**THE PROBLEM:** Beginning with the first line of the entries below, quote each line until you reach and include the line with "The starting design was".

-------

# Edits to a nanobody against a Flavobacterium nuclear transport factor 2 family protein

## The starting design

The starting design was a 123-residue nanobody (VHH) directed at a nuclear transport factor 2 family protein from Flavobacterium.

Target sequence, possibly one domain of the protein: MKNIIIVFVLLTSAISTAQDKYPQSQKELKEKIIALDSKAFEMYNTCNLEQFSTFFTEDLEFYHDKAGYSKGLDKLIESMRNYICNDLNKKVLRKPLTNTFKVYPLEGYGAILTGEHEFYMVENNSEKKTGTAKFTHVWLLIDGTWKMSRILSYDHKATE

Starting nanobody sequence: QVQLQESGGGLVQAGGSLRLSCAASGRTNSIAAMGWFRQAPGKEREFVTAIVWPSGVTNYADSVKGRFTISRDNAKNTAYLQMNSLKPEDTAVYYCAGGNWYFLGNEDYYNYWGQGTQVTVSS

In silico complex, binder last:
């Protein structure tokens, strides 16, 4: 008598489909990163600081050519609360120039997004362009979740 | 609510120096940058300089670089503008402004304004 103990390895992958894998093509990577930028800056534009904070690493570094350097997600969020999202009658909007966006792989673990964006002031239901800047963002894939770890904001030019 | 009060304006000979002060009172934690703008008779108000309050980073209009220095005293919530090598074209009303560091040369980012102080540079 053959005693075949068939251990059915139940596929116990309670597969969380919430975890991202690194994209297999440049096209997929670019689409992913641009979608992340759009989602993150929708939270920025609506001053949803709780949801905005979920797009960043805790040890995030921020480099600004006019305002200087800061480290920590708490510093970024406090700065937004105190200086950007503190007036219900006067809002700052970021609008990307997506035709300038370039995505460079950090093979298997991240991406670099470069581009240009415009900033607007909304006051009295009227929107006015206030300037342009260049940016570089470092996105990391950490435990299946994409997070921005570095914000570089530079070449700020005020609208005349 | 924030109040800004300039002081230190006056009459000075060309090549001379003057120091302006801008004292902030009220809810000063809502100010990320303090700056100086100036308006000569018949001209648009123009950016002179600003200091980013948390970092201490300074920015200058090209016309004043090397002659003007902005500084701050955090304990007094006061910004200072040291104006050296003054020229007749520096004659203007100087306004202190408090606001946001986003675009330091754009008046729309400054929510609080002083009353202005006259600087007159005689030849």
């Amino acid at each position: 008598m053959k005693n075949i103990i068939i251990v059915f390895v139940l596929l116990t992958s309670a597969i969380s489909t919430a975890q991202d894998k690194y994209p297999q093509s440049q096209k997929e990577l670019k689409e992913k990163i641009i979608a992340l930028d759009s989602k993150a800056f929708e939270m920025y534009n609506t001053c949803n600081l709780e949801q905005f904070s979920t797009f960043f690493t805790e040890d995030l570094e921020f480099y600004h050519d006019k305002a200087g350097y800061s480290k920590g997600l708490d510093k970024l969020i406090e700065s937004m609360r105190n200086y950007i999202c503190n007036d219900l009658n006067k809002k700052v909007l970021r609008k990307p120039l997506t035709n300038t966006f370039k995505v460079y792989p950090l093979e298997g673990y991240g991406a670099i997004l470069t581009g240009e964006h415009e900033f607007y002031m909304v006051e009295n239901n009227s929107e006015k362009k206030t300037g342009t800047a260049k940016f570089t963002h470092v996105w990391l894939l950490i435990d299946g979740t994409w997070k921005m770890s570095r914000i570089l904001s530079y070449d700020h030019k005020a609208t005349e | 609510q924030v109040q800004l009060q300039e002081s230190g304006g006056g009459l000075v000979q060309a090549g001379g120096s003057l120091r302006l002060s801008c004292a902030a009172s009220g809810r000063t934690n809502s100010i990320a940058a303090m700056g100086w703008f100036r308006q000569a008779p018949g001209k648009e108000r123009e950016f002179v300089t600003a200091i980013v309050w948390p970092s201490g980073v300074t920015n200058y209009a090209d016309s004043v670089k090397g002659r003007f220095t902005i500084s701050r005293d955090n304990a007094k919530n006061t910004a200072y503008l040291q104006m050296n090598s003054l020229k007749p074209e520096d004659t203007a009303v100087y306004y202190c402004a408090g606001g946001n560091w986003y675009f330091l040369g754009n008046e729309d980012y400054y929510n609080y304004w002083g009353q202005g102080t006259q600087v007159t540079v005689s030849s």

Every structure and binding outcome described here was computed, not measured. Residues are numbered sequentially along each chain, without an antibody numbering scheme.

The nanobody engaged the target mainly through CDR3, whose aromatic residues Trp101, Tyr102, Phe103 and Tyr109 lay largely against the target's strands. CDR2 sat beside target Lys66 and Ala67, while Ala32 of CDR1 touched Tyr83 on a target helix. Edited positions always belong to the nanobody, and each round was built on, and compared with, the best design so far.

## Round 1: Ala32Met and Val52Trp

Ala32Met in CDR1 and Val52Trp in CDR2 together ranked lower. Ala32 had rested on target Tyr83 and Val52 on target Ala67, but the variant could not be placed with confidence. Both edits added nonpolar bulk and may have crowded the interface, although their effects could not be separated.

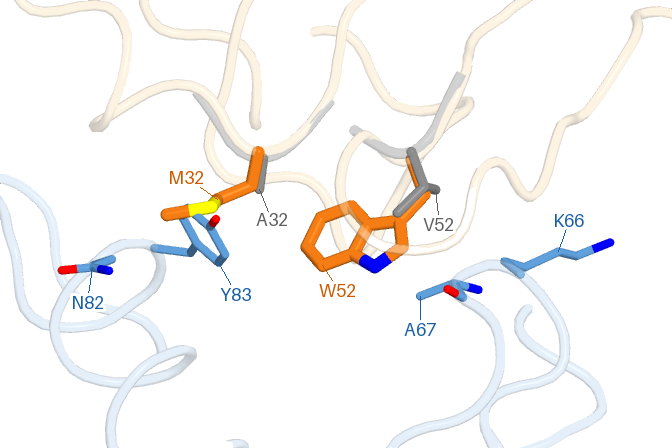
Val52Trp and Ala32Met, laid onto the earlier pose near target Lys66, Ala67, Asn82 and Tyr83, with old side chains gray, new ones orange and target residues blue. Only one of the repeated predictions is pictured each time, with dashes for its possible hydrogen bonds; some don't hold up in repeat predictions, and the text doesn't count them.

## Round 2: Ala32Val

-------

**REPLY:**
# Edits to a nanobody against a Flavobacterium nuclear transport factor 2 family protein

## The starting design

The starting design was a 123-residue nanobody (VHH) directed at a nuclear transport factor 2 family protein from Flavobacterium.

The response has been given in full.